Limitations on the positron lifetime spectra decomposability applying the iterative least-square re-convolution method using the instrumental responses obtained from 207Bi and 60Co

Abstract

Since the decomposition of positron lifetime spectra requires solving an ill-posed and inverse problem, the accurate knowledge of the spectrometer's instrument response function is crucial for extracting the true underlying physical information of the phenomenon under investigation. In general, the instrument response function is modelled by a superposition of Gaussian functions, since an analytical solution for the convolution with an exponential distribution function exists and, hence, the characteristic lifetimes and its corresponding contributions can be obtained by non-linear least-squares fitting. In contrast, the iterative least-squares re-convolution approach determines the best fit of the recorded lifetime spectrum by re-convoluting a sum of N expected exponential decays with the numerical data of the experimentally obtained instrument response function.
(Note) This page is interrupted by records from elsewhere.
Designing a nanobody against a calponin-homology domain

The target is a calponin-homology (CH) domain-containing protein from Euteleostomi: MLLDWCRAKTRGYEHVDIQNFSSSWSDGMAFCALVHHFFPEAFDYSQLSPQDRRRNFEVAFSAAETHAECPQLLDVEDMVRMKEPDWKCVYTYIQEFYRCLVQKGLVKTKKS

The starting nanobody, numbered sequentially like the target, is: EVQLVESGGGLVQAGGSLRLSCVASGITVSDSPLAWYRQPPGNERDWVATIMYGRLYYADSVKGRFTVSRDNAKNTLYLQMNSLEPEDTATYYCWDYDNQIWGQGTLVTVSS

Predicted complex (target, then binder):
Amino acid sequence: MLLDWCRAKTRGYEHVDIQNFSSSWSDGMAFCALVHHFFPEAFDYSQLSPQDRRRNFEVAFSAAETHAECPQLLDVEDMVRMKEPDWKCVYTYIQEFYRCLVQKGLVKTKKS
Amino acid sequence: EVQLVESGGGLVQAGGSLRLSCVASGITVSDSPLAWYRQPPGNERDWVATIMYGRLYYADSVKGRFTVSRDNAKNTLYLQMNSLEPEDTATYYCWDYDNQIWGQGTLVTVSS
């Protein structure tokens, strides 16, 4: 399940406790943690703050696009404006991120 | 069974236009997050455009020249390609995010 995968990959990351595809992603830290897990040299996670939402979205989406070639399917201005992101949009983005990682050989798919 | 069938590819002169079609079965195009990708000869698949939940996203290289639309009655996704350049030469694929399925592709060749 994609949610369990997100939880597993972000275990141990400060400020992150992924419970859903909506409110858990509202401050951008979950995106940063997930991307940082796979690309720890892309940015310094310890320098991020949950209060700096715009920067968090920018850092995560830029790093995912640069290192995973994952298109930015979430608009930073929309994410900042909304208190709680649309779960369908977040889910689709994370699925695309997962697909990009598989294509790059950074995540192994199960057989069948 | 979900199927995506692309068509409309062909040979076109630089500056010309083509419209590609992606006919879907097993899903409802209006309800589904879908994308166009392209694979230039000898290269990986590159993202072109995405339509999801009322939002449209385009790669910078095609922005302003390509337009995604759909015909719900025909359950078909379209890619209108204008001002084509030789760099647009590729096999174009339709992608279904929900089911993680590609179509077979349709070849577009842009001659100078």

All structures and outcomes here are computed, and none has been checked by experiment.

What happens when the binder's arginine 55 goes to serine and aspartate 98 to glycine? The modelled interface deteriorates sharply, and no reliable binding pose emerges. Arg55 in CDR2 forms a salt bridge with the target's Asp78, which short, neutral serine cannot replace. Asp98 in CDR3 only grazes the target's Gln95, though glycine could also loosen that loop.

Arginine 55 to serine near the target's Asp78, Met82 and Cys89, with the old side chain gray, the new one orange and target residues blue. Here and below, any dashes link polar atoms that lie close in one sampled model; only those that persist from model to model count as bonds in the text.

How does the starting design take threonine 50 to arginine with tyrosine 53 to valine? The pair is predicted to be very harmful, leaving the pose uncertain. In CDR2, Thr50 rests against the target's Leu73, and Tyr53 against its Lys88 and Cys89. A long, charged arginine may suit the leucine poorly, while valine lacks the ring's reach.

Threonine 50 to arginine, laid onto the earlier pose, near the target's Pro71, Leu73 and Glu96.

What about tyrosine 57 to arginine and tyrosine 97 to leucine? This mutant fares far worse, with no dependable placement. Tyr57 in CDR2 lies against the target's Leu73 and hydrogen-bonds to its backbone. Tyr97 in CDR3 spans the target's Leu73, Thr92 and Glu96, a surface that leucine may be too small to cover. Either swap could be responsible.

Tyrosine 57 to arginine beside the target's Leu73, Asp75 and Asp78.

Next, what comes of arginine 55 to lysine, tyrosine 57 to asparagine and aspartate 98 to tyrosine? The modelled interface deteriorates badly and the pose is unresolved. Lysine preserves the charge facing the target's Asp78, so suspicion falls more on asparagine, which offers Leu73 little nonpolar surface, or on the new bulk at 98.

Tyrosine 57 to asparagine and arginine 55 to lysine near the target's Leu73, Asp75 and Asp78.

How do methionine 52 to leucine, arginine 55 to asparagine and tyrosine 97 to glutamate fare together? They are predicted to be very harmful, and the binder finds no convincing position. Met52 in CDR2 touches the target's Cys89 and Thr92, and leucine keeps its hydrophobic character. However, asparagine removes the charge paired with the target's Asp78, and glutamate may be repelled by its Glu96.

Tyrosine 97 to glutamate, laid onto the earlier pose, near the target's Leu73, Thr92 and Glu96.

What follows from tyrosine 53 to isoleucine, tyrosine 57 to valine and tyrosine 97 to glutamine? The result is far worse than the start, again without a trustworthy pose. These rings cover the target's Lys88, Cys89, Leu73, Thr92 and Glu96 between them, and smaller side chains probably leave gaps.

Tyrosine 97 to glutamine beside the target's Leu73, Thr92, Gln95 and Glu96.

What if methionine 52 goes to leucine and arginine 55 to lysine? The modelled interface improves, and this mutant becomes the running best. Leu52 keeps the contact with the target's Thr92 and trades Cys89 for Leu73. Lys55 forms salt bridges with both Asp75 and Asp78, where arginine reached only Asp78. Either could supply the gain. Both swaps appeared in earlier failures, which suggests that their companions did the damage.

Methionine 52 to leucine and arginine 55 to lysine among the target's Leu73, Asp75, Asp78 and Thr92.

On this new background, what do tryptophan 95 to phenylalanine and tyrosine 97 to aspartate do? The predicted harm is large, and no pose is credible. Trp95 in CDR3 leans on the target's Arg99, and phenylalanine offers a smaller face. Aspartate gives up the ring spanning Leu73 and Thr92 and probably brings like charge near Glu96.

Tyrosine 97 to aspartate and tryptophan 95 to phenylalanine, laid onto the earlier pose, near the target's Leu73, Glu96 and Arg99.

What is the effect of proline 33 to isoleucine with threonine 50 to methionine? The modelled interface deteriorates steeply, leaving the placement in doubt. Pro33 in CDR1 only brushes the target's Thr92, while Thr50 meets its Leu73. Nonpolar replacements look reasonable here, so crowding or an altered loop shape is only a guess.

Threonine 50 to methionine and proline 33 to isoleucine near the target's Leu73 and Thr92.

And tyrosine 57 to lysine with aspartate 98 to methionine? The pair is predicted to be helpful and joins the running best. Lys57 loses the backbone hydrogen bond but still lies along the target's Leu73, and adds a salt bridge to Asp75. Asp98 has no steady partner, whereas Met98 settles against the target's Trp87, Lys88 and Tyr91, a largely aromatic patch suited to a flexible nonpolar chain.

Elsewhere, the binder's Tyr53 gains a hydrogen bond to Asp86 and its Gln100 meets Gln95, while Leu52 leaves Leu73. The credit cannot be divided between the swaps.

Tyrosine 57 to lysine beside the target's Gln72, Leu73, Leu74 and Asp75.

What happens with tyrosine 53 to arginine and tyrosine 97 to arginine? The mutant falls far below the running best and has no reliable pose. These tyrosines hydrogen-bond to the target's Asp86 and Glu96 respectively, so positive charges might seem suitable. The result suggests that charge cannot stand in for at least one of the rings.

For a laboratory setup, two methods exist to estimate the shape of the instrument response function from experiment: (1) the direct method using a 60Co isotope and an indirect method by graphically deconvoluting the monoexponential lifetime spectrum obtained from 207Bi. For both variants, the energies of the incident gamma-rays are considerably different to the energies accompanying the creation (1274 keV) and annihilation (511 keV) of a positron using 22Na: 60Co (1173 keV, 1333 keV), 207Bi (570 keV, 1064 keV). Here we present a detailed study on the basis of plastic scintillators regarding the spectra decomposability by using the re-convolution technique with experimentally obtained instrument response functions. We can clearly show that beyond incident gamma-ray energy differences, the Compton scattering effects and pile-up events represent the limiting factors in this approach.